Source data
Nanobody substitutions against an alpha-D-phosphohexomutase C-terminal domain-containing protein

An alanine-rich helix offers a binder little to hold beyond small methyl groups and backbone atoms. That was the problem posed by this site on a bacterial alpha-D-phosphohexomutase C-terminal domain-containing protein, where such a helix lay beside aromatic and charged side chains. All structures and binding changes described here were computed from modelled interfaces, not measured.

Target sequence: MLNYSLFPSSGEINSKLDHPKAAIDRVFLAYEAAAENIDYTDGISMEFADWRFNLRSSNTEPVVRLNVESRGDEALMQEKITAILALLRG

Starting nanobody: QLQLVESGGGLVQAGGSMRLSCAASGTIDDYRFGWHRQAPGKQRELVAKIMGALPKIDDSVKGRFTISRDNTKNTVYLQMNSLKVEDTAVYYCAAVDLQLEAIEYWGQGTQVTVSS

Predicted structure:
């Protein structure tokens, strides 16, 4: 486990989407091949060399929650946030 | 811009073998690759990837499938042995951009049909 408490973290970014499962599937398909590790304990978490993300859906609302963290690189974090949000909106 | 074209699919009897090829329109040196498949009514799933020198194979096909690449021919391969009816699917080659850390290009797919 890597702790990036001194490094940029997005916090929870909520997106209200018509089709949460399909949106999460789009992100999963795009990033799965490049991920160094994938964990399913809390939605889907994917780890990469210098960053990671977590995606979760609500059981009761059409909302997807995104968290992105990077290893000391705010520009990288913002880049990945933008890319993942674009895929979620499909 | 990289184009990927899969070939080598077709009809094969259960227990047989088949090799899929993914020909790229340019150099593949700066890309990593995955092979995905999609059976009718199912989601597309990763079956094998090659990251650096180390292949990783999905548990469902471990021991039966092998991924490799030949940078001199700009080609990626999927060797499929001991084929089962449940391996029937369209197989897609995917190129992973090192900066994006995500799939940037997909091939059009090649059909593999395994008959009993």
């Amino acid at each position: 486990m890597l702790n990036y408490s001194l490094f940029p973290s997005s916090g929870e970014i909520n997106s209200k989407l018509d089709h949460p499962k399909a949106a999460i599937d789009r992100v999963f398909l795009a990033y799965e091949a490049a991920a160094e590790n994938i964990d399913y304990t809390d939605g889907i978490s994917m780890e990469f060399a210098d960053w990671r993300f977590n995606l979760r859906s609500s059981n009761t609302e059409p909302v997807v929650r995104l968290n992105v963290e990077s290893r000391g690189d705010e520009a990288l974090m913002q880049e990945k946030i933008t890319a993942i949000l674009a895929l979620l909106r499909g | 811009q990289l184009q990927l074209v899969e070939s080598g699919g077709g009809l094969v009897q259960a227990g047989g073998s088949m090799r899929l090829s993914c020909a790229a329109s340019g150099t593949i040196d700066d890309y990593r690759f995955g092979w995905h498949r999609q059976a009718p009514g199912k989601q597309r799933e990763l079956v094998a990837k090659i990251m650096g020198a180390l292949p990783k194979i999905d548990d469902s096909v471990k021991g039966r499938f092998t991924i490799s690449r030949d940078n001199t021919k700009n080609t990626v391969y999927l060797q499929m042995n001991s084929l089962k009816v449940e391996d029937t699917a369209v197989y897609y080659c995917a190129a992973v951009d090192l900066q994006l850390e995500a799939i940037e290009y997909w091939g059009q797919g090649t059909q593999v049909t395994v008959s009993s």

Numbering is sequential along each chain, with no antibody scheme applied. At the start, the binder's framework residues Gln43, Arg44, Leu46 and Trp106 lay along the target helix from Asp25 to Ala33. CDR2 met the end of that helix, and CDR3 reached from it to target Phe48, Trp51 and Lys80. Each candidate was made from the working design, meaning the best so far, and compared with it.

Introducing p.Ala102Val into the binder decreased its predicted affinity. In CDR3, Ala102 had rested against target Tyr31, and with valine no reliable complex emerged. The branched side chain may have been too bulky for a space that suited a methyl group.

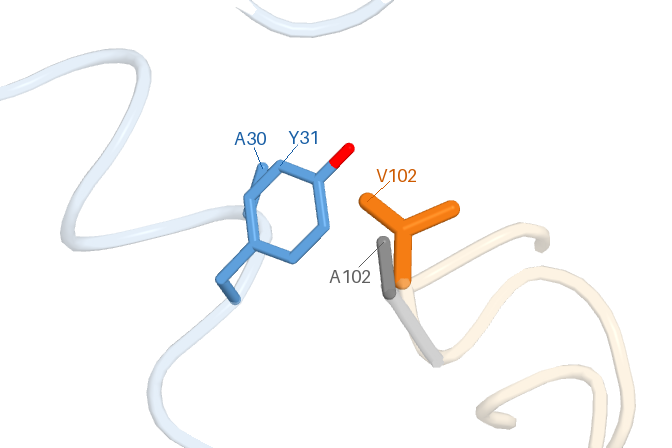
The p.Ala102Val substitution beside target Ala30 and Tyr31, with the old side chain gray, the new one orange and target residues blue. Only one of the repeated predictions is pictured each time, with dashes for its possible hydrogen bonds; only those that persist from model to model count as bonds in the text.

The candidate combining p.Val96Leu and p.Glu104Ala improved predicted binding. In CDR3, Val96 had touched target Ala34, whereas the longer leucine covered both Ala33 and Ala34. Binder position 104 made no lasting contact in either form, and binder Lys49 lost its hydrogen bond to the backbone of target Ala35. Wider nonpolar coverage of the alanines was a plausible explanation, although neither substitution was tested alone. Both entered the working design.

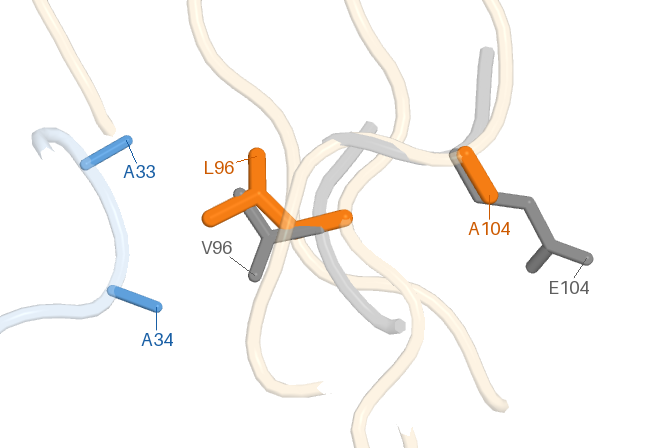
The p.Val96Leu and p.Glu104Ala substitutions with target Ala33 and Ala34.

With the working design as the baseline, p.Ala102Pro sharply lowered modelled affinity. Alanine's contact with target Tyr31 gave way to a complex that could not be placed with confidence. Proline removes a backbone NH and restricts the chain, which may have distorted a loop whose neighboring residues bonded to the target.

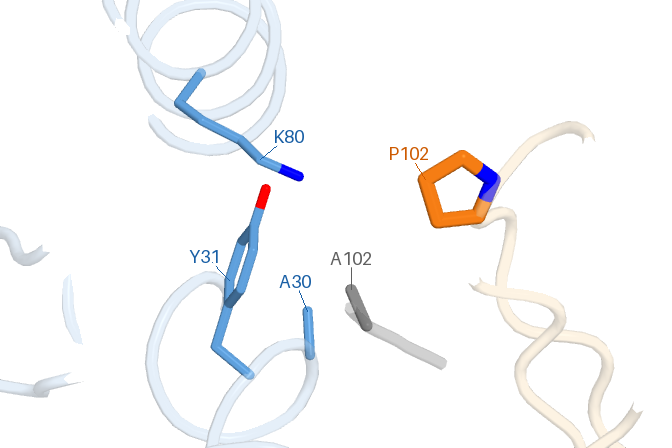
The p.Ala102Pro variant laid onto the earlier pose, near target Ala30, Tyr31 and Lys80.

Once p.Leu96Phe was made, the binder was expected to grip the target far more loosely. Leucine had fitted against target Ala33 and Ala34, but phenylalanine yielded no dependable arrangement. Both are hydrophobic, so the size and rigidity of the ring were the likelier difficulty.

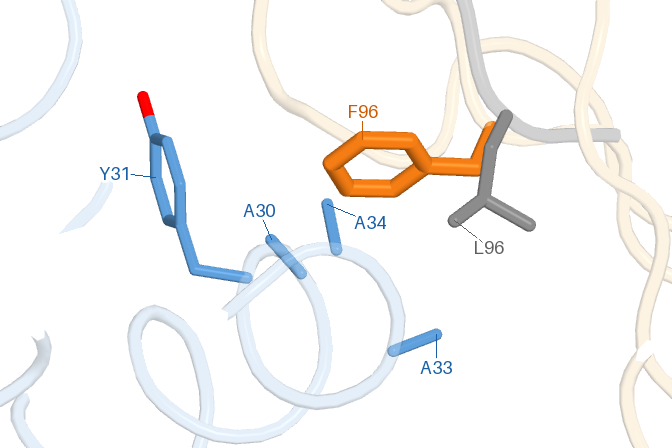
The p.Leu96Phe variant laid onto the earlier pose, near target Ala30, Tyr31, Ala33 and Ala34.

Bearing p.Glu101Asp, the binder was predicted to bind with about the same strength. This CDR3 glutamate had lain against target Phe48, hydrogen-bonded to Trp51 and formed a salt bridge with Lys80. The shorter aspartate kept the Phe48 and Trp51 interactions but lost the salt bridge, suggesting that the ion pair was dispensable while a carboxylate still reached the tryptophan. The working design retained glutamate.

- What is required -
Would you output the lines above from the line holding "The p.Ala102Val substitution" up to and including the line holding "The p.Val96Leu and", exactly and only those, with no pictures?

- Answer space -
The p.Ala102Val substitution beside target Ala30 and Tyr31, with the old side chain gray, the new one orange and target residues blue. Only one of the repeated predictions is pictured each time, with dashes for its possible hydrogen bonds; only those that persist from model to model count as bonds in the text.

The candidate combining p.Val96Leu and p.Glu104Ala improved predicted binding. In CDR3, Val96 had touched target Ala34, whereas the longer leucine covered both Ala33 and Ala34. Binder position 104 made no lasting contact in either form, and binder Lys49 lost its hydrogen bond to the backbone of target Ala35. Wider nonpolar coverage of the alanines was a plausible explanation, although neither substitution was tested alone. Both entered the working design.

The p.Val96Leu and p.Glu104Ala substitutions with target Ala33 and Ala34.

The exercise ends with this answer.